Ubuntu の場合は以下の 5 ステップで完了する。

# 古い Docker が入っている場合はアンインストールしておく
sudo apt-get remove docker docker-engine docker.io containerd runc

# 前提となるパッケージをインストール
sudo apt-get install apt-transport-https ca-certificates curl gnupg-agent software-properties-common

# Docker オフィシャル GPG キーを登録
curl -fsSL https://download.docker.com/linux/ubuntu/gpg | sudo apt-key add -

# Docker のインストール・更新に使う apt レポジトリを登録
sudo add-apt-repository "deb [arch=amd64] https://download.docker.com/linux/ubuntu $(lsb_release -cs) stable"

# Docker CE をインストール
sudo apt-get update
sudo apt-get install docker-ce docker-ce-cli containerd.io

その他の OS の場合は以下オフィシャルドキュメントを参照されたい。

docs.docker.com

(2019-12-09 追記)なお CentOS 7 ではオフィシャルドキュメント記載の方法でインストールすると OS 起動時に自動起動しないため、自動起動させるためには systemctl enable docker を追加で実行する必要があった。

2. GitLab のコンテナーを起動

Docker 環境が整ったなら、GitLab を起動する。

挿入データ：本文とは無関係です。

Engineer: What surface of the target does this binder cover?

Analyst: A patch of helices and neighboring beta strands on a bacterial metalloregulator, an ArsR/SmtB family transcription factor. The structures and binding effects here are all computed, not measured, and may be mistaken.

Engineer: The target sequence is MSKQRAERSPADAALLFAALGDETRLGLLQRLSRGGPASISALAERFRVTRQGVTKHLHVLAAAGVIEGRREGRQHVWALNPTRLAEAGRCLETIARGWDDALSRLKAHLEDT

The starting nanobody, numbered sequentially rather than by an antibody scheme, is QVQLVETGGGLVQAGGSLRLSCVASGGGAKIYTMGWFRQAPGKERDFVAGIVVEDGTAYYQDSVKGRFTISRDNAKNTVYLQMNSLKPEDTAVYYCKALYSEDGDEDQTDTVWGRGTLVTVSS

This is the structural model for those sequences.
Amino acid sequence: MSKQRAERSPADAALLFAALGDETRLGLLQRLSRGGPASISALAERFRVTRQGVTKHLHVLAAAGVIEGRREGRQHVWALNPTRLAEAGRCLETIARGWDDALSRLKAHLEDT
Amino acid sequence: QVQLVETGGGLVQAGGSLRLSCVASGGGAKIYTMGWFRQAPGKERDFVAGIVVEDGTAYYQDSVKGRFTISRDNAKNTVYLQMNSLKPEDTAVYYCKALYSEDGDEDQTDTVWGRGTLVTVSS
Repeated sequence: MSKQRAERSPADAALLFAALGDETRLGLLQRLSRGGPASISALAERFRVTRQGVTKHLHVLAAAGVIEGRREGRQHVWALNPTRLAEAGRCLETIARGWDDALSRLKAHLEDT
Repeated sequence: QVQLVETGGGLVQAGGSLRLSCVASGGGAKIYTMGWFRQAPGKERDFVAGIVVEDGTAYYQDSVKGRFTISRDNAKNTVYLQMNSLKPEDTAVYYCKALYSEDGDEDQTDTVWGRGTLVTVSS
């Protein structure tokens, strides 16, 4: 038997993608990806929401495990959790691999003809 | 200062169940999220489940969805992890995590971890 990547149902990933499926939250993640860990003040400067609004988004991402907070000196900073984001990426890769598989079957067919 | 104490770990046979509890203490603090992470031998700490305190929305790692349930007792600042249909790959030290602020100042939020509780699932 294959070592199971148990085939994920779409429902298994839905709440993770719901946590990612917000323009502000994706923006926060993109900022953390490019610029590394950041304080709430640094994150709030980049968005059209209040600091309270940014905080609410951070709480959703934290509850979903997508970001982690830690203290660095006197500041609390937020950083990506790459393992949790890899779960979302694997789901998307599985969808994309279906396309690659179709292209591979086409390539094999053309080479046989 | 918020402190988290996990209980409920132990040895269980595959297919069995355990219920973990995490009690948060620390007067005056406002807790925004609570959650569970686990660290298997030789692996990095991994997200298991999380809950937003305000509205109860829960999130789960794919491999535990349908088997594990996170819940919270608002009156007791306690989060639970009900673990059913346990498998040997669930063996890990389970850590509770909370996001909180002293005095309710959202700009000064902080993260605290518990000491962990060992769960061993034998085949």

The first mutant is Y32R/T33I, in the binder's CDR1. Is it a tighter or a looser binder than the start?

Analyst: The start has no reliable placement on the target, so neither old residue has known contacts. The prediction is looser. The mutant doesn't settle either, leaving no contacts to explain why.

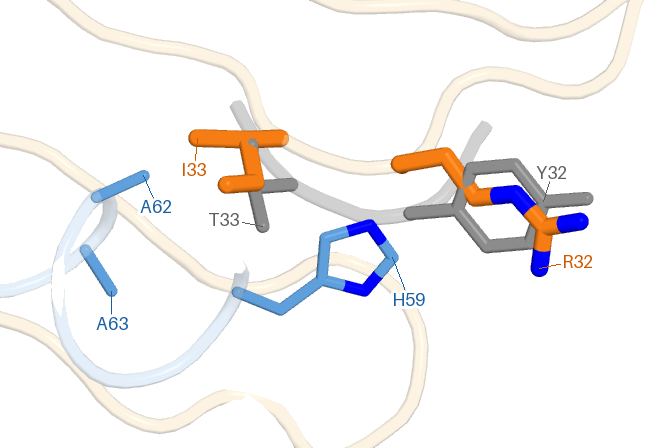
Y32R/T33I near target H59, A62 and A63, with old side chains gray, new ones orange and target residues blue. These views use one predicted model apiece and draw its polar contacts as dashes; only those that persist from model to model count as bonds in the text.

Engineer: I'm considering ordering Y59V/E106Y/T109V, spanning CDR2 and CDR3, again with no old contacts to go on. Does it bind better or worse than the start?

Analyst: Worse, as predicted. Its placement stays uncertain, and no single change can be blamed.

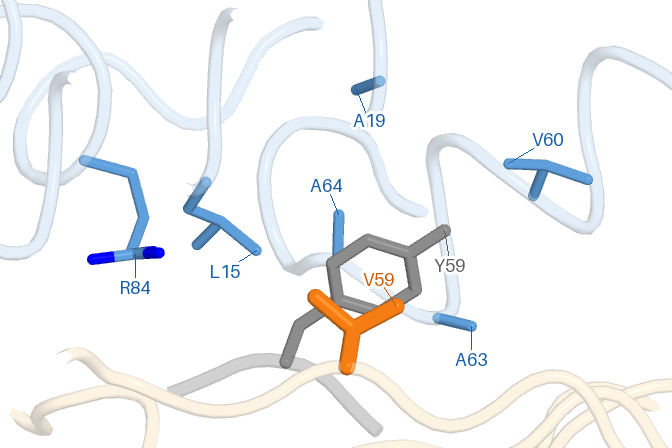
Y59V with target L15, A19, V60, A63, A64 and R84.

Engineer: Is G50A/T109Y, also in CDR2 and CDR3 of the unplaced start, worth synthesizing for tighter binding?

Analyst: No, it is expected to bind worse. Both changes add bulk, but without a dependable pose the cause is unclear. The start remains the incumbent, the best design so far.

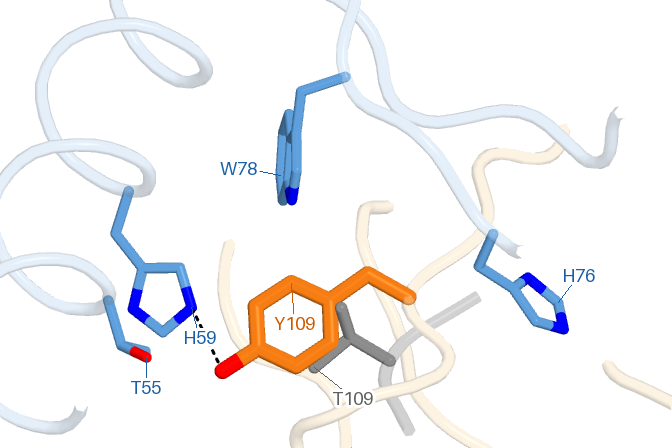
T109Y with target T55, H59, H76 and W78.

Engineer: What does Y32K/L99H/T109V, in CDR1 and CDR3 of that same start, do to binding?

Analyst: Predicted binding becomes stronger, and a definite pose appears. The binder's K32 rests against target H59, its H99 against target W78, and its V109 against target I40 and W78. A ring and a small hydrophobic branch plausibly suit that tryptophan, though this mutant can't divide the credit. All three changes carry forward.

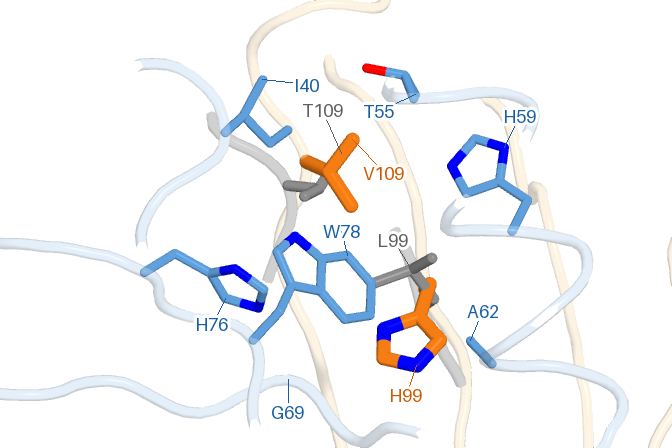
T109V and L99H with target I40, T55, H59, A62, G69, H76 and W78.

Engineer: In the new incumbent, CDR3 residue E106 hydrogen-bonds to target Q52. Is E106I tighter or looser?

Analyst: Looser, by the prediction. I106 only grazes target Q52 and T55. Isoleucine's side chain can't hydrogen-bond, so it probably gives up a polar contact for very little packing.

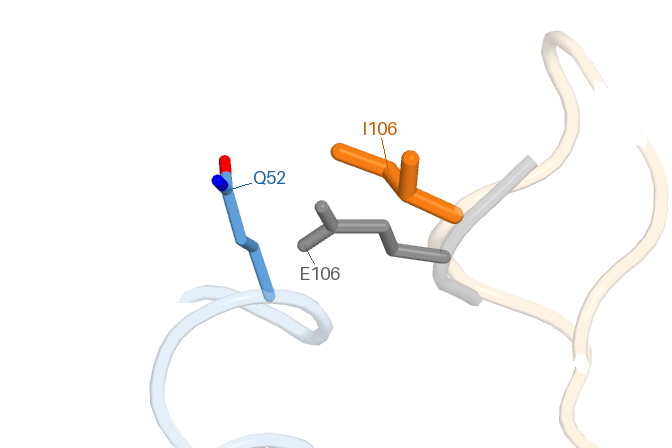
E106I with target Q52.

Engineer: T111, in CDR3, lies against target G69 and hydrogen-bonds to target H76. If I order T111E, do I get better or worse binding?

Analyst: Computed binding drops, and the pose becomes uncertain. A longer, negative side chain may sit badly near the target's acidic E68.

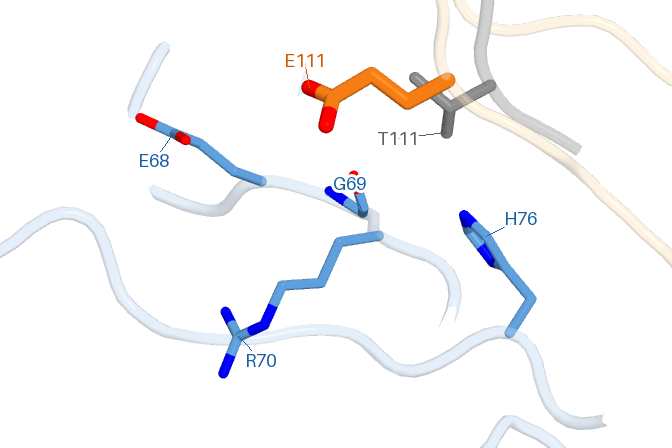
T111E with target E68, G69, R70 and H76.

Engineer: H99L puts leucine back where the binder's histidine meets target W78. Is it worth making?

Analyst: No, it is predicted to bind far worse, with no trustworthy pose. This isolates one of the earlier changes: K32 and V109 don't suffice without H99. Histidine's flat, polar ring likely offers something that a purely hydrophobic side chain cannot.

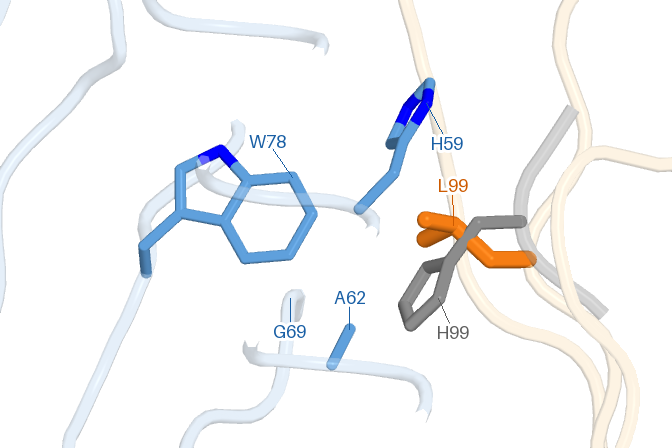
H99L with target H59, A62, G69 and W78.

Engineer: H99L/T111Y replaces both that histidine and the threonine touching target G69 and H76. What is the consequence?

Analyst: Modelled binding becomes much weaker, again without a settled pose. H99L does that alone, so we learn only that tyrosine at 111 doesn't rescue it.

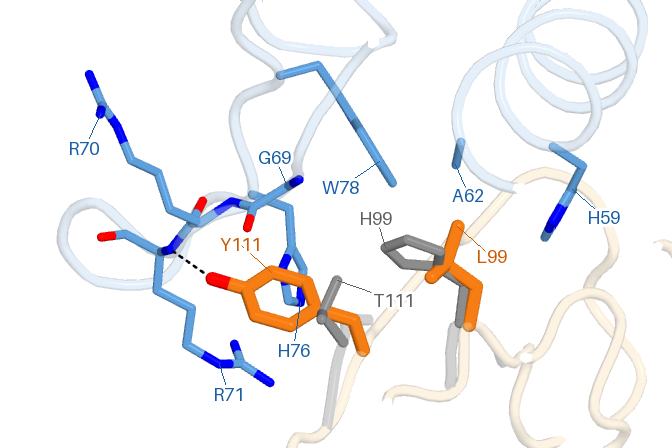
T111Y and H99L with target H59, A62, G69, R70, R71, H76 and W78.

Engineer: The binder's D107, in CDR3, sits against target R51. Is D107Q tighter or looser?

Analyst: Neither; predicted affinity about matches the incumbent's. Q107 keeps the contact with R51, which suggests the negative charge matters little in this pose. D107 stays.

コマンドラインは次のような感じ:

sudo docker run --detach \
--hostname gitlab.example.com \
--publish 80:80 \
--name gitlab \
--restart always \
--volume /srv/gitlab/config:/etc/gitlab \
--volume /srv/gitlab/logs:/var/log/gitlab \
--volume /srv/gitlab/data:/var/opt/gitlab \
gitlab/gitlab-ce:12.4.5-ce.0

いくつかポイントを。

  • --detach--restart always を指定しているので、Docker ホストの Linux が起動するたびに GitLab のコンテナーも自動起動する
  • ホスト名として gitlab.example.com を仮置きしているが、ここは Docker ホストになっている Linux 機のホスト名(または IP アドレス)を指定する
  • コンテナーの 80/tcp をホストの 80/tcp にマッピングしているため、そのホストマシンに Web ブラウザで HTTP アクセスすれば GitLab を使える
  • GitLab で使う全データは Docker ホストの /srv/gitlab に記録される
    • Omnibus package に含まれる NGINX や PostgreSQL などの設定・データも含む
    • ここを丸ごとコピーすればバックアップになる

なお、さすがに複数のサービスを起動していくこともあり、起動に時間がかかる。

3. root ユーザーのパスワードを登録

無事に起動処理が終わった後にブラウザでアクセスすると、唯一作成されている GitLab の管理者ユーザー「root」用のパスワードを設定する画面になる。ここでパスワードを設定すると、通常のログイン画面に遷移するので、そのままユーザー名に root を指定して、先に設定したパスワードを入力してログインする。後は、実際に使う利用者など運用上必要な設定を Web 上で行っていく。なお

  • 左上の "More" から "Admin Area" とたどると、サービス全体の設定画面に入れる。
  • SMTP (Email) 設定をしないつもりなら、ユーザー追加後にパスワードをテキトーな値に強制設定してやる
    • "Admin Area" → "Overview" → "Users" → そのユーザー、とたどればパスワード変更画面にアクセスできる
    • ここで強制設定したパスワードで利用者がログインすると、すぐに別のパスワードに変更するよう求められるセキュアな仕組みになっている
    • メール設定ができているなら、利用者ごとにログイン画面の "Forgot your password?" をクリックしてもらい、勝手に再発行してもらえばよい(はず)

これぐらいの情報を調べておけば、Docker を使って野良 GitLab サーバーをたてるには十分だろうか。実際に稼働させることになったら、経験を積んで、もう少し実のある情報を追記していきたいところ。